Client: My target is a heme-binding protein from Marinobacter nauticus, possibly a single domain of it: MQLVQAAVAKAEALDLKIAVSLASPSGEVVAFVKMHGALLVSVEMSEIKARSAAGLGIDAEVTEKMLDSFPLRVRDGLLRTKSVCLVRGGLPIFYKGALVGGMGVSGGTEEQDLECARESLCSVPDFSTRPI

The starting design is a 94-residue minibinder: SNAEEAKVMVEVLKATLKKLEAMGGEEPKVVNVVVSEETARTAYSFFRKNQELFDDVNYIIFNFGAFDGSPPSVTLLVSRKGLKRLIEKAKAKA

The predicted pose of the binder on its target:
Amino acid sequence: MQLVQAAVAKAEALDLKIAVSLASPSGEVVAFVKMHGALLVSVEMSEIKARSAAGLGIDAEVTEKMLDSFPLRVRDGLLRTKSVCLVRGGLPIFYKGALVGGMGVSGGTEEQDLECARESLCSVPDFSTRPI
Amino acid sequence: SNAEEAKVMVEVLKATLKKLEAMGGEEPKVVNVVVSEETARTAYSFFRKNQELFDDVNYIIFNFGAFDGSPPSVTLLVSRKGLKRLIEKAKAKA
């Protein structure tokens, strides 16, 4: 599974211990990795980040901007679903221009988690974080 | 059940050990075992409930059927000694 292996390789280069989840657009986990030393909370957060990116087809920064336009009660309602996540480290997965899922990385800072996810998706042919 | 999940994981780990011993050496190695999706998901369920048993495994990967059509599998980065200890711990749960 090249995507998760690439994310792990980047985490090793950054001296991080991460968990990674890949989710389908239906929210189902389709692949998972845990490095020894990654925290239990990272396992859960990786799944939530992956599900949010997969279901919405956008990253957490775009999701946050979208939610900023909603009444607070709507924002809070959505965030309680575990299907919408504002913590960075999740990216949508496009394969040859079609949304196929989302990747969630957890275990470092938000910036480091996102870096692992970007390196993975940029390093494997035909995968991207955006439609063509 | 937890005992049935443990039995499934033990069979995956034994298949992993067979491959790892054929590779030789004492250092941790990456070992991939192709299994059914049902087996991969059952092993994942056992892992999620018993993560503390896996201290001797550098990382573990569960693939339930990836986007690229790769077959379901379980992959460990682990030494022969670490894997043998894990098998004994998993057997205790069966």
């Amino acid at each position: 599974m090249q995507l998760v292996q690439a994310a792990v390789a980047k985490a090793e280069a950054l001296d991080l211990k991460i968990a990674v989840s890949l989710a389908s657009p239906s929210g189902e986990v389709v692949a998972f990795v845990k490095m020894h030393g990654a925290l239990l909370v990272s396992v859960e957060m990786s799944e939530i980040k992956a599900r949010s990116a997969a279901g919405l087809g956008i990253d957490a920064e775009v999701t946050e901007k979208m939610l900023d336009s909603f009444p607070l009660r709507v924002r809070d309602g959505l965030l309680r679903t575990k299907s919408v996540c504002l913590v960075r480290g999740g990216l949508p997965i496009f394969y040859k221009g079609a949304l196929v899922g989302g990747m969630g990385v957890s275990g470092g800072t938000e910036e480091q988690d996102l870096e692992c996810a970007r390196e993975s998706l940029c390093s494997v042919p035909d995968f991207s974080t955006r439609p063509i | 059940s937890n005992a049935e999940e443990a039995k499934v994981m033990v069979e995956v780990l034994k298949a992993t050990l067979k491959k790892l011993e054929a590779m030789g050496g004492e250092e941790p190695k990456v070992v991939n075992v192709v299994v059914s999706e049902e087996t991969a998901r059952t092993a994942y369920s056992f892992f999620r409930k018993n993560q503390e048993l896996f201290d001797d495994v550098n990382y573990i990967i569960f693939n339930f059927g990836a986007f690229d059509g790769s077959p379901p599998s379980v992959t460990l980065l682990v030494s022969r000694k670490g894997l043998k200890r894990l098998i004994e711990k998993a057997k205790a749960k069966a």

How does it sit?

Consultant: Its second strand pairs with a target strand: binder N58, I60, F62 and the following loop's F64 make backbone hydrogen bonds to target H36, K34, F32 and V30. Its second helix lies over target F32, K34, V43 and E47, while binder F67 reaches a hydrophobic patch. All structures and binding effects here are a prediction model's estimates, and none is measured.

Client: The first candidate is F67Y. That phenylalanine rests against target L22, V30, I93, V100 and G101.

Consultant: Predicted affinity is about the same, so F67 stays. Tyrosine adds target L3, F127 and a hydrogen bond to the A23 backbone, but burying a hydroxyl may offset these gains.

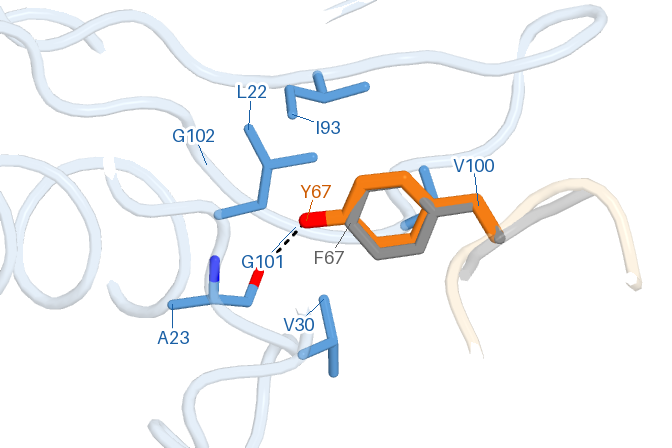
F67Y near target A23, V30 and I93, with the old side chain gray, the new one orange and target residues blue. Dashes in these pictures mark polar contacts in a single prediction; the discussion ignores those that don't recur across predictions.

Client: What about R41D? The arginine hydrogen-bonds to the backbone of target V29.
^^^^^^^^
Task objective:
Set down exactly the lines between the line containing "Consultant: Predicted affinity" and the end of the records above, both ends included; pictures stay out.

Written answer:
Consultant: Predicted affinity is about the same, so F67 stays. Tyrosine adds target L3, F127 and a hydrogen bond to the A23 backbone, but burying a hydroxyl may offset these gains.

F67Y near target A23, V30 and I93, with the old side chain gray, the new one orange and target residues blue. Dashes in these pictures mark polar contacts in a single prediction; the discussion ignores those that don't recur across predictions.

Client: What about R41D? The arginine hydrogen-bonds to the backbone of target V29.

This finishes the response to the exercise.